The past decade has seen several cases of injury and death due to the maladministration of non-IV fluids. Enteral feeding equipment fitted with universal luer connectors has allowed clinicians to inject enteral medication into parenteral lines inadvertently. In response to these incidents the NHS in UK and the US Institute for Safe Medication Practice have collaborated with the Joint Commission in recommending the use of specialty syringes for all oral / enteral medication. In order to further encourage non-compatibility with hypodermic needles or needle-free IV access ports, a new standard, BS EN 15546-1:2008 was issued in June 2008 to specify the use of a non-luer tip for oral / enteral medication. Enteralok was designed to comply with this standard and prevent maladministration.

NPSA Recommendations

In response to this the National Patient Safety Agency has issued guidelines on the use of Syringes for enteral feeding:

 • An appropriate oral/enteral syringe should be used to measure oral liquid medicine if a medicine spoon or graduated measure cannot be used.
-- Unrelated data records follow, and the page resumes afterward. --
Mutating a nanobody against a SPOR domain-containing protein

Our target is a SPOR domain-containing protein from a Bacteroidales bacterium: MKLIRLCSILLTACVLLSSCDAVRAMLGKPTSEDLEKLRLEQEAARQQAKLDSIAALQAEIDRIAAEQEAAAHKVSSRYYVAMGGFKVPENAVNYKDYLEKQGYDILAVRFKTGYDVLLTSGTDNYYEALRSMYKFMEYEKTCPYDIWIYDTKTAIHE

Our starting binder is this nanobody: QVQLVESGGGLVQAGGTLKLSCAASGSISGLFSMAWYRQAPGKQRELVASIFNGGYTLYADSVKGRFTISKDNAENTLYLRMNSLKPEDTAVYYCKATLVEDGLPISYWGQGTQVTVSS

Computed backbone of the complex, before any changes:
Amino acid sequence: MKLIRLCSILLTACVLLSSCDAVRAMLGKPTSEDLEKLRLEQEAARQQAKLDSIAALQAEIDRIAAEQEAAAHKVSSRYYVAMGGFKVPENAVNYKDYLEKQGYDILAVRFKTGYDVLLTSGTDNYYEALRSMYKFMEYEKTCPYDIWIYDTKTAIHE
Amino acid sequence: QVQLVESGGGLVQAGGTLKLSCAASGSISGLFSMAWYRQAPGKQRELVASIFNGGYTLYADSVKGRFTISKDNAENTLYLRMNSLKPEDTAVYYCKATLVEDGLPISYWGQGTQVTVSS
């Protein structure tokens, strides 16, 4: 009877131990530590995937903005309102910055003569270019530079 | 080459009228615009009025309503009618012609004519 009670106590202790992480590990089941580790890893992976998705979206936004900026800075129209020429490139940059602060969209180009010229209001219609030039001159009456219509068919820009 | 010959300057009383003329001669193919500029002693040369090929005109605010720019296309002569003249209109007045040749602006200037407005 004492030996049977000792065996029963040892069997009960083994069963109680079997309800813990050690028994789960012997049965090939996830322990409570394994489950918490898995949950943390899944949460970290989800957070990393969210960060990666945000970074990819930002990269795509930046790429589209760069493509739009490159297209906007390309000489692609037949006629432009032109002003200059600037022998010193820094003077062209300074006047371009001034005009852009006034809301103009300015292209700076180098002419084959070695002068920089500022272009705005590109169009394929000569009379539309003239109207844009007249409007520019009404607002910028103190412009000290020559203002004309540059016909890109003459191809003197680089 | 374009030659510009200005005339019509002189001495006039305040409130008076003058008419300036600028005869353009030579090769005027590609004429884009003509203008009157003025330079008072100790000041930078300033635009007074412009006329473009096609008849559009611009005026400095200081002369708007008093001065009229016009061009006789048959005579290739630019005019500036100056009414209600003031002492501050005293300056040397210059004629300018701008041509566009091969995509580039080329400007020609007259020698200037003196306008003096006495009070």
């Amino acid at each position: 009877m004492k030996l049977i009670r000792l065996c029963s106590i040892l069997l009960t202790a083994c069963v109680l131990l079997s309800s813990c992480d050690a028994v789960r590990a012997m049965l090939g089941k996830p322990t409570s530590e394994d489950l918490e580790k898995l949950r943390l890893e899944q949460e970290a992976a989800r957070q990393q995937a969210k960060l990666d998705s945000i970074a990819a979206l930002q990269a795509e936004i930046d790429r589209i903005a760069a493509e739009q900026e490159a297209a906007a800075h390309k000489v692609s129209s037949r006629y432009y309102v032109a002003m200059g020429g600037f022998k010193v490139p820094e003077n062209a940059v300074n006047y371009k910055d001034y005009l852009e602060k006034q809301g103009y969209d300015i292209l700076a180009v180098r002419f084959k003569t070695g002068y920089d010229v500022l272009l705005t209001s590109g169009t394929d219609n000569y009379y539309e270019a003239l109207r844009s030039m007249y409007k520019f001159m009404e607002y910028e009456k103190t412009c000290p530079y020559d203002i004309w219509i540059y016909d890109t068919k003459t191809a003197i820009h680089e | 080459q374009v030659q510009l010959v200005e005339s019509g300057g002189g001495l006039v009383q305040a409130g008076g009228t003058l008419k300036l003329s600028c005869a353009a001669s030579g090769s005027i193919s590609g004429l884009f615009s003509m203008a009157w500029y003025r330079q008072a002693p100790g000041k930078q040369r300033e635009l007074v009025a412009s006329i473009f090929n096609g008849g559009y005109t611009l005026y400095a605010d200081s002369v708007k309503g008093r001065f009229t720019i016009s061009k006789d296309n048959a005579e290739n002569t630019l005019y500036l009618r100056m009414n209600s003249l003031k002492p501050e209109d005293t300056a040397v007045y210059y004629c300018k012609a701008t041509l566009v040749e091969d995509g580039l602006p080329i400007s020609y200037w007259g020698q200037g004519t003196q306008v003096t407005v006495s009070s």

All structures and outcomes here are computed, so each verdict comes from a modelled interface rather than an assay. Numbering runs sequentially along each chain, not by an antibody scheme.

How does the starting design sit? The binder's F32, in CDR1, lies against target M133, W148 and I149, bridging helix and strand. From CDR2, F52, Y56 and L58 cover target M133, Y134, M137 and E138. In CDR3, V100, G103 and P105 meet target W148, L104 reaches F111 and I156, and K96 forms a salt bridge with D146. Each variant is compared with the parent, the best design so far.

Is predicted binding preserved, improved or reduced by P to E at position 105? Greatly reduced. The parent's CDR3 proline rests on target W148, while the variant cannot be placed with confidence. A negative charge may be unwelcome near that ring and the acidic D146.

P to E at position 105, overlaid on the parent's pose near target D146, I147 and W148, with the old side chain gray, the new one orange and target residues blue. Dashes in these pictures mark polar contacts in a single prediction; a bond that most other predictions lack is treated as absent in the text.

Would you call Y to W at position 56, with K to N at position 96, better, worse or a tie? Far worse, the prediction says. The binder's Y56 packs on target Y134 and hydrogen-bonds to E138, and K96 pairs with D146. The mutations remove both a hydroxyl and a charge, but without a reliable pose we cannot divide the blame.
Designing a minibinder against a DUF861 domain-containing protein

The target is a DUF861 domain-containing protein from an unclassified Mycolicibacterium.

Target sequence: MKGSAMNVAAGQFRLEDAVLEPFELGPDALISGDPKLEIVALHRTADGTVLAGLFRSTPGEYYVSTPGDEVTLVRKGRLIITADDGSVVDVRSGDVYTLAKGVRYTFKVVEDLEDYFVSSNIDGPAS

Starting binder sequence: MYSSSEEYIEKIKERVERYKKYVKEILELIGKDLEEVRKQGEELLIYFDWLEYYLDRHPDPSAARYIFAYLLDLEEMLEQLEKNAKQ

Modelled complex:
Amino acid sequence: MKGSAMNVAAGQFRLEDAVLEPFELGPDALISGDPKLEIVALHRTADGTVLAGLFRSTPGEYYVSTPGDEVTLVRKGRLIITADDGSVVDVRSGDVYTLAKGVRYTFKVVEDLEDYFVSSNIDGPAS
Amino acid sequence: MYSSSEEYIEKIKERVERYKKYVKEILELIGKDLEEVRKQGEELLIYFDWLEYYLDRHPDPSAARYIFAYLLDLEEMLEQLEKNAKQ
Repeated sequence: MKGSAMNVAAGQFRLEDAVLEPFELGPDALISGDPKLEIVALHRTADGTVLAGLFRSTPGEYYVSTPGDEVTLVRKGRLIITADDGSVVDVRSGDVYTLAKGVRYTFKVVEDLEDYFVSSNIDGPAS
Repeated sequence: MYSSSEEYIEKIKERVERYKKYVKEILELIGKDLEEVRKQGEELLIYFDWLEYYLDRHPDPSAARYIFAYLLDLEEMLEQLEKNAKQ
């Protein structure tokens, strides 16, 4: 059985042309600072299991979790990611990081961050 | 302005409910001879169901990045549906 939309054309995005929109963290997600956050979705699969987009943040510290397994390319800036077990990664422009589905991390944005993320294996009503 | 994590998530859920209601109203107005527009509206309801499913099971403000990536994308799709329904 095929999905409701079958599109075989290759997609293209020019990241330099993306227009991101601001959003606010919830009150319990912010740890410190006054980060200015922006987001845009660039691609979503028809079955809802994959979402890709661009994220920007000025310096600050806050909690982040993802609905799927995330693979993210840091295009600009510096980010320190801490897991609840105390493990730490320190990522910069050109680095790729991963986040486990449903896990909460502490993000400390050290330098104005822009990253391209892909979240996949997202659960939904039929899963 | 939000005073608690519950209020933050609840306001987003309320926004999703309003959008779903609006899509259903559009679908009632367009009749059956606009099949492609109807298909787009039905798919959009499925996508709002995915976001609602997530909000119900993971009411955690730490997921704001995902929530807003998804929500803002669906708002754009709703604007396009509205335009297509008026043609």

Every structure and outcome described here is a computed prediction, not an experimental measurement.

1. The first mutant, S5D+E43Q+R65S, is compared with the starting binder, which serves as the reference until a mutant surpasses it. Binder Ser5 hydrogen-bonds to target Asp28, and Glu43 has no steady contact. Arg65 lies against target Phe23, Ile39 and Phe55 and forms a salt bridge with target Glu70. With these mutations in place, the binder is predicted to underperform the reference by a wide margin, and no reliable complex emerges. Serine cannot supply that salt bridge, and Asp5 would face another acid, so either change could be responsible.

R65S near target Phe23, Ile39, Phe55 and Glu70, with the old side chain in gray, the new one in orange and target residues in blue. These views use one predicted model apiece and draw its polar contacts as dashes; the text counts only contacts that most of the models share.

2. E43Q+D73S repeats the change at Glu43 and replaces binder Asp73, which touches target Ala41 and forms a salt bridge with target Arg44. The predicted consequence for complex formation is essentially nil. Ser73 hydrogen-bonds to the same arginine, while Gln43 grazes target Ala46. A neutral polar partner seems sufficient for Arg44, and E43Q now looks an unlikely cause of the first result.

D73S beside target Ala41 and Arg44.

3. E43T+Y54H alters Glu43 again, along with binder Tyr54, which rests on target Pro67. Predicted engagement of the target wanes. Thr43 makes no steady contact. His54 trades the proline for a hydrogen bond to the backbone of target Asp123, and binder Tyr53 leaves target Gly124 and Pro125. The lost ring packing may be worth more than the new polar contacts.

• Only use well-labelled oral/enteral syringes that do not allow connection to intravenous catheters or ports.

• Enteral feeding systems should not contain ports that allow connection to intravenous syringes.

• Three-way taps and syringe tip adapters should not be used in enteral feeding systems as they allow connection design safeguards to be bypassed.

• Catheter tip syringes are commonly used in practice to measure and administer large volumes of medicines and feeds. These syringes are not sufficiently accurate to measure or administer small volumes of these medicines.